论文部分内容阅读
悬链线法是一种具有独特优点的定向钻井方法。本文在文献〔1〕的基础上,试图通过有关理论分析,对悬链线法钻定向井的一些问题提供参考。考虑到悬链线法钻定向井需要连续造斜,且井越深其井斜角愈大;同时还注意到岩石与钻头、钻头与钻柱的互相作用,本文提出了将钻头与岩石间的相互作用抽象为弹性抗转支承,即不约束转角的弹性嵌固端的设想(图4)。此外,在分析时假定井眼轨迹为一平面曲线,建立悬链线法钻定向井下部钻柱的三维挠曲变形的计算模型;提出了保证钻头沿预定井眼轴线(悬链线)的钻进条件:V′(o)=0,U′(o)=-tgθ。通过Laplace变换获得了该问题的解析解。文末以算例说明有关计算过程,并对所给结果进行了分析讨论。

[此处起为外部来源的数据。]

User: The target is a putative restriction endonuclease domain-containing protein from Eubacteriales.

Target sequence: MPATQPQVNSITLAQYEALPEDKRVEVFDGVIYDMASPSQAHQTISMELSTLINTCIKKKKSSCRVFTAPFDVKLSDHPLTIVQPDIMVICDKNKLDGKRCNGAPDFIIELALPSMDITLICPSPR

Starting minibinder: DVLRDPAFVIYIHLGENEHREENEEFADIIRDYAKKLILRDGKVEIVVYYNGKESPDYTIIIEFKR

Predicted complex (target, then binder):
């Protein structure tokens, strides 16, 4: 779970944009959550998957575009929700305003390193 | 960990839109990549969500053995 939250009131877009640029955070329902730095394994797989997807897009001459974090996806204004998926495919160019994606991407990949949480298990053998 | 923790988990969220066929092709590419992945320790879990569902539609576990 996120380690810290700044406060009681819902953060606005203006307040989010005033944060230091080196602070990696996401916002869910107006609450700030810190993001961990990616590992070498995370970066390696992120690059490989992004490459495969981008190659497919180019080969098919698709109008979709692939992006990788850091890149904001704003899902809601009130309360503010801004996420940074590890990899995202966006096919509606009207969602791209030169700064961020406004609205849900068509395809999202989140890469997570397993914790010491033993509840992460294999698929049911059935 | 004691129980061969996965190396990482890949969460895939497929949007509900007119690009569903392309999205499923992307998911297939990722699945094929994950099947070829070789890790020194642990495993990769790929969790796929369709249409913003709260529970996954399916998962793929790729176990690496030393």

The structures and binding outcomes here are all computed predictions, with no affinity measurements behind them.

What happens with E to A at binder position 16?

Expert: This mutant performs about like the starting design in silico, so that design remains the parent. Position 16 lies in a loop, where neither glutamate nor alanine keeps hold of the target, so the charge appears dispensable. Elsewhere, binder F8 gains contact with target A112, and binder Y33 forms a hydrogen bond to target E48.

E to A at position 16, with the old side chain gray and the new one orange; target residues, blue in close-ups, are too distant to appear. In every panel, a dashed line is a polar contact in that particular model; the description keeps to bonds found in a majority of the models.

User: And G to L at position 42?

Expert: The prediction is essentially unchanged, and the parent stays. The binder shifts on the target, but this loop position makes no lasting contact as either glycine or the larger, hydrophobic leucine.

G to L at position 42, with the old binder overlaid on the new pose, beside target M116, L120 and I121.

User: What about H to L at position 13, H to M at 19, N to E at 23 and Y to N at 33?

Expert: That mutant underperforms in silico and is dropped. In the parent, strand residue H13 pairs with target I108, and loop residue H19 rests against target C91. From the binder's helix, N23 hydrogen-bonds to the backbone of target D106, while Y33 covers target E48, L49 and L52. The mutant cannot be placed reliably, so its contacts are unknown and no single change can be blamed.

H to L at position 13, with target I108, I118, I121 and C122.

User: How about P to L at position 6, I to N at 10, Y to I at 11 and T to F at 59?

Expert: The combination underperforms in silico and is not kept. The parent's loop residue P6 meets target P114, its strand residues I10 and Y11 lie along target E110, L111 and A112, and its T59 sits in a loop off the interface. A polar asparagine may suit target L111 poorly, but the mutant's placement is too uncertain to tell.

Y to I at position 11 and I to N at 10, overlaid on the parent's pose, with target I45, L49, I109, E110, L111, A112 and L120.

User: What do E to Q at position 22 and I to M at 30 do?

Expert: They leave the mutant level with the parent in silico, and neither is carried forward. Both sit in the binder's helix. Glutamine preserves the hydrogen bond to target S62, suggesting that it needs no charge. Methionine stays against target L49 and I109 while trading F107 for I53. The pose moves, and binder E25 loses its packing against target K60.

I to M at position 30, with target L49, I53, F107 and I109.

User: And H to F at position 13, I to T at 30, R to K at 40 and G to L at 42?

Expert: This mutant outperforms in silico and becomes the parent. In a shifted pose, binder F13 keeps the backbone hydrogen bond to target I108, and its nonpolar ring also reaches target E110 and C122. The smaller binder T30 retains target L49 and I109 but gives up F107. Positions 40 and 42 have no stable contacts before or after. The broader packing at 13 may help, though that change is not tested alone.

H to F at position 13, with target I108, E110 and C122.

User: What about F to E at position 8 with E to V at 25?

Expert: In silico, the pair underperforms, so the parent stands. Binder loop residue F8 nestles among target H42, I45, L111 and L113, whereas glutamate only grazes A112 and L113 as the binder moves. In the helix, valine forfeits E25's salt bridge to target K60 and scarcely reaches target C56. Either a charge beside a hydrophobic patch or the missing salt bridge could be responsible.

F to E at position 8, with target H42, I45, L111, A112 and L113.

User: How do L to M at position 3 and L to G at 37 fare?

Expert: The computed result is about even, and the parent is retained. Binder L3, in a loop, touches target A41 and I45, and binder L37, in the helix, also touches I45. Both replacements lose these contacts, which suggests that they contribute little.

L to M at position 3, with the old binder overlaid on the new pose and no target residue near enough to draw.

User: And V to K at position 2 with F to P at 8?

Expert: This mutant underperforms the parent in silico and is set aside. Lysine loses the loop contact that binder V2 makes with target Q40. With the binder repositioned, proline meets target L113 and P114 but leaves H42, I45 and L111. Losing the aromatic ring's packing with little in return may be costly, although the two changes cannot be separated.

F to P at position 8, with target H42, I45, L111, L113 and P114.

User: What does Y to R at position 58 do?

Catenary method is a unique advantage of directional drilling method. Based on the literature [1], this paper attempts to provide some references for some problems of catenary drilling of directional wells by theoretical analysis. Considering that the catenary method for drilling directional wells needs continuous slanting, and the deeper the well is, the greater the inclination of the well is. Meanwhile, the interaction between the rock and the drill bit and the drill string is also noticed. In this paper, The interaction is abstracted as an elastic anti-rotation bearing, that is, an elastic locking end that does not constrain the corner (Figure 4). In addition, the well trajectory is assumed to be a plane curve in the analysis, and the calculation model of the three-dimensional deflection of the drillstring in the downhole part of the catenary is set up. A drill is proposed to ensure that the drill bit is along the axis of the wellbore (catenary) Condition: V ’(o) = 0, U’ (o) = - tgθ. An analytical solution of the problem is obtained by Laplace transform. At the end of this paper, an example is given to illustrate the calculation process, and the results given are analyzed and discussed.